Sunday, September 15, 2013

The Last Spring

You should not do this, I told myself. It will come to no good end. You are advancing a moment of bliss which you will have to repay with misery for a long, long time (this was later the substance of an unspeakably amateurish sonnet—I had far too much time).

Don't do this.

But I could not resist. The flurry of snow and rain, almost as if I had wished them into being, spun in helices of gold in the cones of light from the street lamps.

I hugged my jacket tightly, absorbing the cold. To make up for the life I had spent not experiencing this wonderful, wonderful cold, to store enough for the remainder of my life.

Absorbing the moment. For safekeeping, for the remainder of my life.

Please let there be snow, I had wished, and there was snow.

Whenever I feel down or let down I would think of this singularly beautiful moment. One that can never be replicated. One that is so utterly perfect that it can never be matched. Which would make me feel even worse and let down, but that is what I gravitate towards.

When I had returned to my room I wrote something about cold down falling, the trees forming an arch, and words I wanted to say being caught in the mist of my breath.

I cannot find those three lines anymore (and I do not know where the sonnet is).

Friday, September 6, 2013

Statue

I squat by the toppled Statue and finger the pieces morosely. Did I build him too grand? Did I build him too immaculate? Perhaps I should not have built him at all. What did I do wrong? Now do I build a smaller, humbler Statue from the remains, or do I remake him in all his fullness? 

The landscape is littered with pieces of broken stone. In the distance the sun hovers, a circle of inscrutable, yawning blackness, both too near and too far at the same time. It draws nearer with every moment, imperceptible, until I get distracted, and when I turn back—it is frighteningly near. And at the same time too far, wretchedly far. 

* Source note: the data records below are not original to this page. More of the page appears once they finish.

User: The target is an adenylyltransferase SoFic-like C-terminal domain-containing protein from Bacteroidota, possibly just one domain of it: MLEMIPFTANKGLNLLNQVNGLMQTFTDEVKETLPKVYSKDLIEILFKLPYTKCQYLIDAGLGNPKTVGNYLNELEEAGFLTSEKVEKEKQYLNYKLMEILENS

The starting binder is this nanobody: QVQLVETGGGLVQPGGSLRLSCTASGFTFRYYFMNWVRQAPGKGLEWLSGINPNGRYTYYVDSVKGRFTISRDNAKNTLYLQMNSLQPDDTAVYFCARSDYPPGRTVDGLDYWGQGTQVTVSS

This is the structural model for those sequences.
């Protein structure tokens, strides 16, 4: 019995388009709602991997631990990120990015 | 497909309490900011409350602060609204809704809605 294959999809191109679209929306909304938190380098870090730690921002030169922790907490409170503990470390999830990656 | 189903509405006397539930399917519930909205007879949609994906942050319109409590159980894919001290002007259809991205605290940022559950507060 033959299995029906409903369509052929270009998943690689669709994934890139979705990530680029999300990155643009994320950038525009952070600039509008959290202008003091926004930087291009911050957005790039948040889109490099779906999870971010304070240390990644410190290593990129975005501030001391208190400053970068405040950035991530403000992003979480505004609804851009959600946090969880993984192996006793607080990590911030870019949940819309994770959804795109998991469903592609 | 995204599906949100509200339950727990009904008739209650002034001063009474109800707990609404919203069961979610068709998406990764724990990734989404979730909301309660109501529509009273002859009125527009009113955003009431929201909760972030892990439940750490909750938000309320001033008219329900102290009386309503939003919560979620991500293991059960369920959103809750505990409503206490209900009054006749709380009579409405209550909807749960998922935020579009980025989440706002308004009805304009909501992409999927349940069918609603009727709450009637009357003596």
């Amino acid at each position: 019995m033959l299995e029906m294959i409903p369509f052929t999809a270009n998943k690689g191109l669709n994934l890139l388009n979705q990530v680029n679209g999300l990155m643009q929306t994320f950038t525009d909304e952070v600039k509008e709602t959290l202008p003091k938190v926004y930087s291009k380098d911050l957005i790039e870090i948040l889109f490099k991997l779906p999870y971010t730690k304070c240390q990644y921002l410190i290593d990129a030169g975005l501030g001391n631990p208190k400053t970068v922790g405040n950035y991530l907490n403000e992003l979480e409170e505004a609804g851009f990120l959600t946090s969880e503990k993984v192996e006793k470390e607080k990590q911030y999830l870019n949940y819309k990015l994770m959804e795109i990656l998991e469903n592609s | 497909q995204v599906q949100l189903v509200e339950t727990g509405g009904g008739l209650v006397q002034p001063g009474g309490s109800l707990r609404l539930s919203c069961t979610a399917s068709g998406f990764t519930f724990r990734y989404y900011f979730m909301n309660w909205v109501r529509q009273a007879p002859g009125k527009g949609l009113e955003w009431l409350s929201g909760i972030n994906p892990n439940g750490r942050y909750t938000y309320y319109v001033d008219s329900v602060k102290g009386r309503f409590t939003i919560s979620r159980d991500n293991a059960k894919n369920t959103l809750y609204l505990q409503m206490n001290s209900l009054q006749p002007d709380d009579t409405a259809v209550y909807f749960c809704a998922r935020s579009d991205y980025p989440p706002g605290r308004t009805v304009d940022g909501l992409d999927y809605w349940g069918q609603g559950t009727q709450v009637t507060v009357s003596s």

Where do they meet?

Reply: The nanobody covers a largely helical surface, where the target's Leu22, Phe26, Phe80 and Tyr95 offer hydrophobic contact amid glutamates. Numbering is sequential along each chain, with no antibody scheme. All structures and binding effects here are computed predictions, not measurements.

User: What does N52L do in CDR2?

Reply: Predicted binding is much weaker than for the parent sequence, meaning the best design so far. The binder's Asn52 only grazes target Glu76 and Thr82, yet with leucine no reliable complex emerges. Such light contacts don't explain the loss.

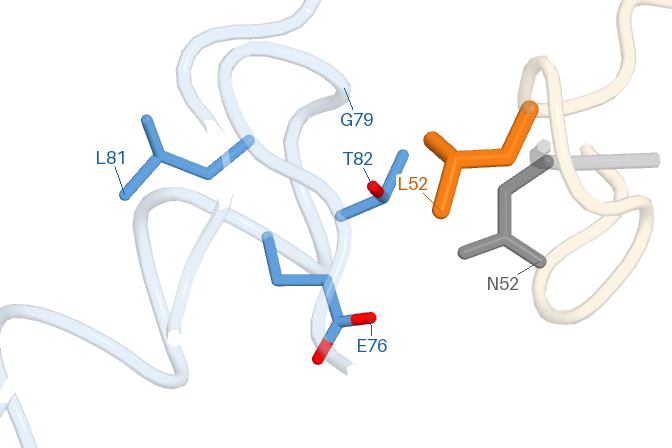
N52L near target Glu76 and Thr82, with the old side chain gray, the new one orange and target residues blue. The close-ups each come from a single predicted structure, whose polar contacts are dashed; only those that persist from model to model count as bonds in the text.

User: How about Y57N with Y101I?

The toppled Statue stands, or lays, by the Marble Ruins. I approach the Marble Ruins. I kneel down, and pick up a piece of marble. Until the sun arrives I toil away, repairing what I can, all the while hoar frost forms; maybe I can find some warmth tonight. Maybe the sun will finally arrive. I gaze longingly at it. But it does not respond, it will never respond. 

What about the Statue? I do not know. I do not know what I did wrong. I do not know what to do.